Lafer diz que o País terá proposta para UE este ano
O ministro das Relações Exteriores, Celso Lafer, afirmou ontem em Lisboa, que o Mercosul deverá apresentar ainda este ano sua posição sobre a proposta tarifária da União Européia, que cobre 90% dos itens negociados entre os dois blocos. Ao fazer essa oferta, a União Européia não espera uma contraproposta agora. Eles têm o direito a uma proposta do Mercosul, que será apresentada em reunião em nova data, no correr deste ano, disse Lafer, sobre as declarações do comissário do Comércio Europeu, Pascal Lamy.
Para a reunião desta semana em Montevidéu, Uruguai, o Mercosul não está preparado para discutir a proposta tarifária. A posição do Mercosul era de discutir métodos e modalidades, até por causa das barreiras fitossanitárias. Lafer disse que ainda não tinha conhecimento dos termos da proposta européia. Ontem à noite fiquei sabendo da possibilidade dessa oferta, mas não da proposta definida. Isso representa uma clara manifestação da importância que a União Européia atribui ao Mercosul. Nas reuniões que tive em Bruxelas com o comissário Pascal Lamy manifestei o interesse de receber esta oferta.

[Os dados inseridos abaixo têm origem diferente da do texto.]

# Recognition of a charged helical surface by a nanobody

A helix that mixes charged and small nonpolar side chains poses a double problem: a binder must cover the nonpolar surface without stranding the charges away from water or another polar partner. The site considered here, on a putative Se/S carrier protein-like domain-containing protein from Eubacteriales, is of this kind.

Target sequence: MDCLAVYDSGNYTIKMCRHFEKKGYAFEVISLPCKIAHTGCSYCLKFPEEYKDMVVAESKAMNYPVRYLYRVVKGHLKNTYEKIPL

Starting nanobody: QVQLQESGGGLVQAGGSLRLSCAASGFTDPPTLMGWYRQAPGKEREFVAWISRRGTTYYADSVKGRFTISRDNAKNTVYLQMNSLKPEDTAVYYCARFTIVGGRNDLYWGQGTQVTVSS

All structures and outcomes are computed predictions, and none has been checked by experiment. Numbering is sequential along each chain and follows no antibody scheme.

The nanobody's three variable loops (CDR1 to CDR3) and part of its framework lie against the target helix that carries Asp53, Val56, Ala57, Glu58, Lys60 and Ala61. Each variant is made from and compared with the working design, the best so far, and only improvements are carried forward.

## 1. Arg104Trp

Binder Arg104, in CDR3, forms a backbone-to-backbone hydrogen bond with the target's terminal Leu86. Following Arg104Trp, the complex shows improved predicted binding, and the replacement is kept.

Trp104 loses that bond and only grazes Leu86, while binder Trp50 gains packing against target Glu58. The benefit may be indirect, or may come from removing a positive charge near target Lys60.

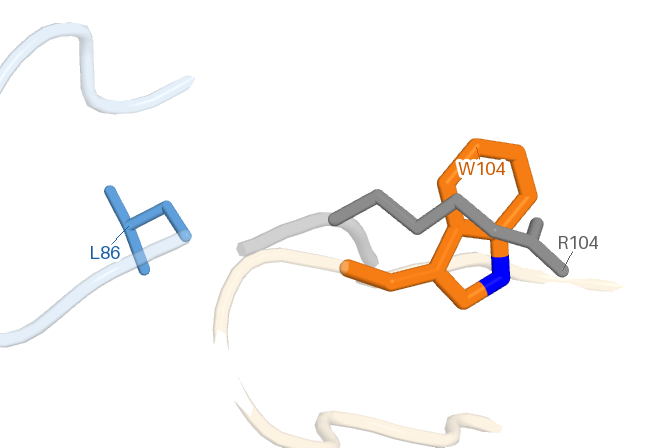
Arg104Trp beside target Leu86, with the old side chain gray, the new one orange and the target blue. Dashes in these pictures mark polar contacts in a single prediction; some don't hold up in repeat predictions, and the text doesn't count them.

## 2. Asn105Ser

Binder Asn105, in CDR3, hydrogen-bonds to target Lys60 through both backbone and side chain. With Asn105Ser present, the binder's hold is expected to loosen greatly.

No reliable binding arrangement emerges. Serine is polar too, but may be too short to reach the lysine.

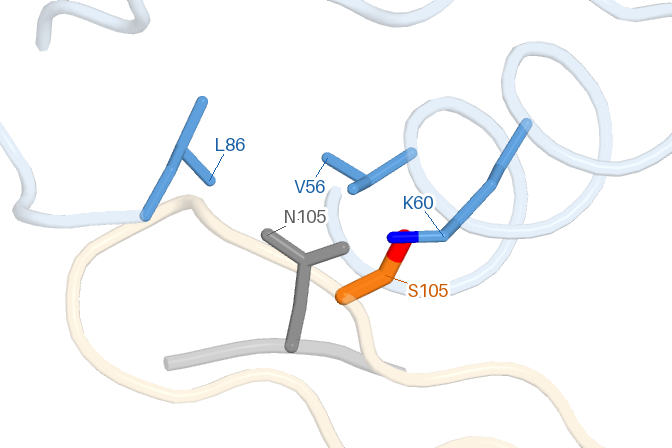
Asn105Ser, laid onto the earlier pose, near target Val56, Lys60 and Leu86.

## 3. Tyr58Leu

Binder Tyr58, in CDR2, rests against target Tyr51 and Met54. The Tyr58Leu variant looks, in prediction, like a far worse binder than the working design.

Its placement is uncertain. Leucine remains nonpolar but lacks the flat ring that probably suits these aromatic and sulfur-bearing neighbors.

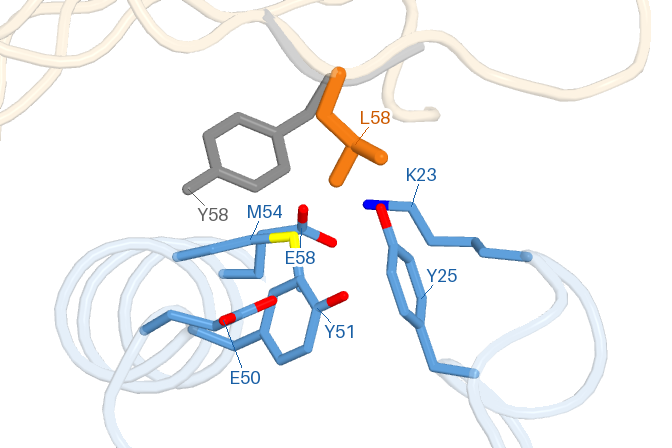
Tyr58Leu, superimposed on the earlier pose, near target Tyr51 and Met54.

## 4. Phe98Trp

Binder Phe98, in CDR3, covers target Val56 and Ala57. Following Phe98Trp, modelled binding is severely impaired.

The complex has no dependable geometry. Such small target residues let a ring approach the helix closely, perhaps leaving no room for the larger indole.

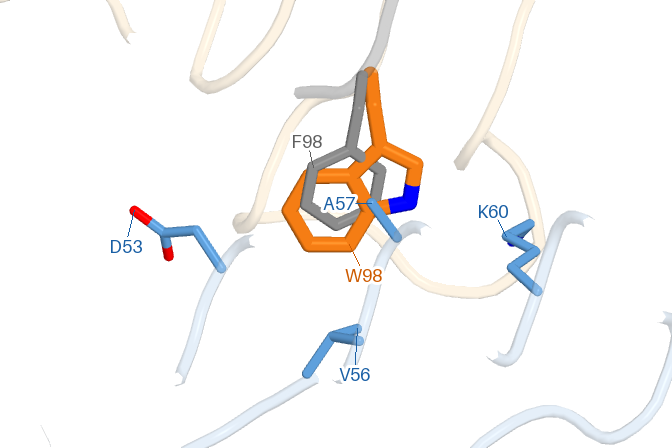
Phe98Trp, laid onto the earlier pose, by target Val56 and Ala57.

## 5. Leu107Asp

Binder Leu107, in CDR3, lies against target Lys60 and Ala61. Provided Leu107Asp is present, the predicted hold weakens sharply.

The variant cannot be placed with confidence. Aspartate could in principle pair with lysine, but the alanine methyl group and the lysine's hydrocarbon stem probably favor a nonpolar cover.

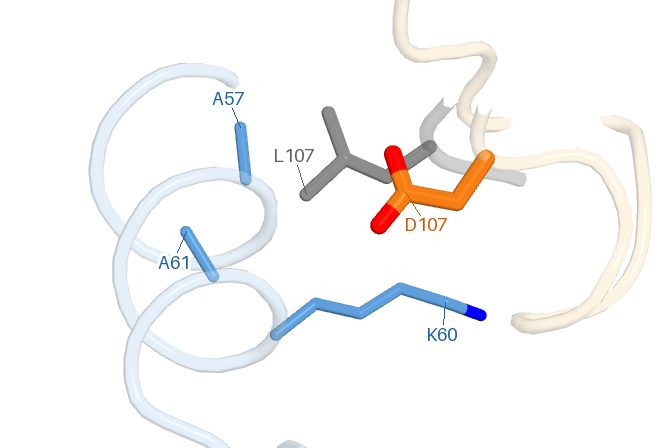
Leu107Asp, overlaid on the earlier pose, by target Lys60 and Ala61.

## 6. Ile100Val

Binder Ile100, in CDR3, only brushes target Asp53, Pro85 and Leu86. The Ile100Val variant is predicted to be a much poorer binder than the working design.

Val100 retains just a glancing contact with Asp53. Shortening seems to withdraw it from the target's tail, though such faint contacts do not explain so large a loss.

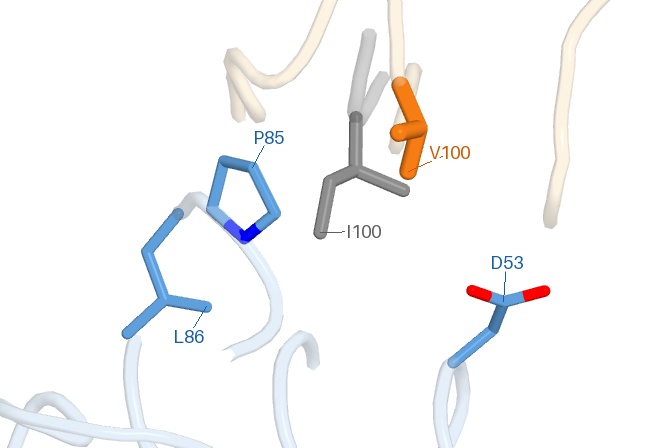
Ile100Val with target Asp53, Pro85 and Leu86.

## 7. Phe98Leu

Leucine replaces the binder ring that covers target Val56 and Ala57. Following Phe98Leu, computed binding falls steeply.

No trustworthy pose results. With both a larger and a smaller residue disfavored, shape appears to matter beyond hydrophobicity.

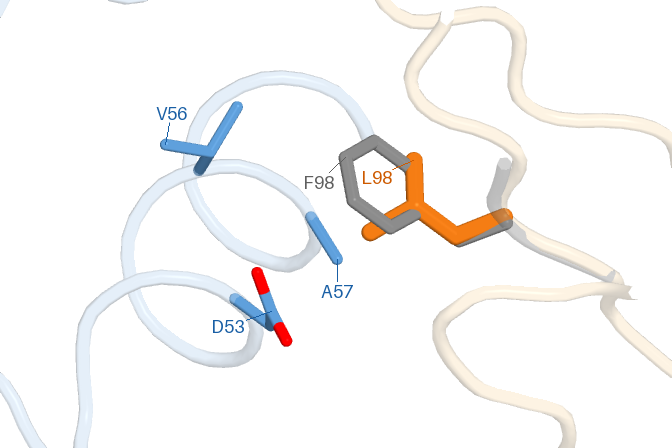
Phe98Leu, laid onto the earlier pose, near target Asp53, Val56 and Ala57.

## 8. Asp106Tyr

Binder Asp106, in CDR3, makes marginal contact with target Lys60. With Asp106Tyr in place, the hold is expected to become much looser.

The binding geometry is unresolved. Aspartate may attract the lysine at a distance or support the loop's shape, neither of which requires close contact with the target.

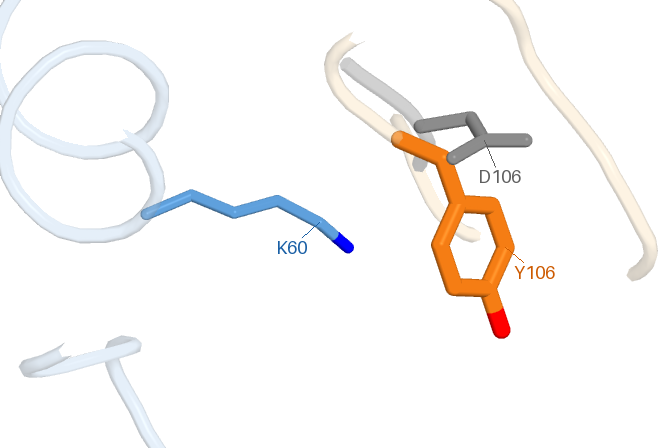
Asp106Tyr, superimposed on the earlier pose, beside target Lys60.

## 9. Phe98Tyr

Sobre a posição do comissário Lamy, que afirmou em Bruxelas que o Mercosul teria de fazer escolhas, Lafer disse: Nós somos, como país e como Mercosul, pequenos no âmbito do comércio internacional, mas muito conscientes da importância de sermos global traders. Para nós, a visão é não disjuntiva ou União Européia ou Alca , mas sim uma dialética de complementaridade. Faz parte da nossa visão arquitetônica tanto a União Européia quanto a Alca.
Lafer contrapôs a idéia de o Mercosul ter de optar pelas normas industriais e fitossanitárias da União Eurpéia ou dos Estados Unidos com a idéia de o Mercosul adotar padrões de certificação próprios. O acesso aos mercados passa por padrões tanto na área industrial como agrícola. No âmbito do Mercosul estamos pensando em avançar na coordenação de normas e medidas fitossanitárias.
O ministro comentou a declaração de Lamy, que afirmou que o Brasil é um dos pilares da OMC e fundamental para o lançamento de uma nova rodada multilateral de comércio em Doha, no Catar, em novembro. A OMC toma as suas decisões por consenso através de uma geometria variável em função da variedade dos interesses. Na minha experiência é difícil chegar a um consenso sem a participação do Brasil, pela diversidade da sua economia.
A respeito do novo sistema cambial argentino, Lafer corrigiu suas declarações de ontem, em que dizia que era apenas um assunto interno da Argentina. Recebi informações recentes sobre a Argentina e sobre a aplicação do sistema cambial que tem um impacto nas margens de preferência de que os produtos brasileiros gozam. Reservo a posição brasileira para depois do exame dessa situação.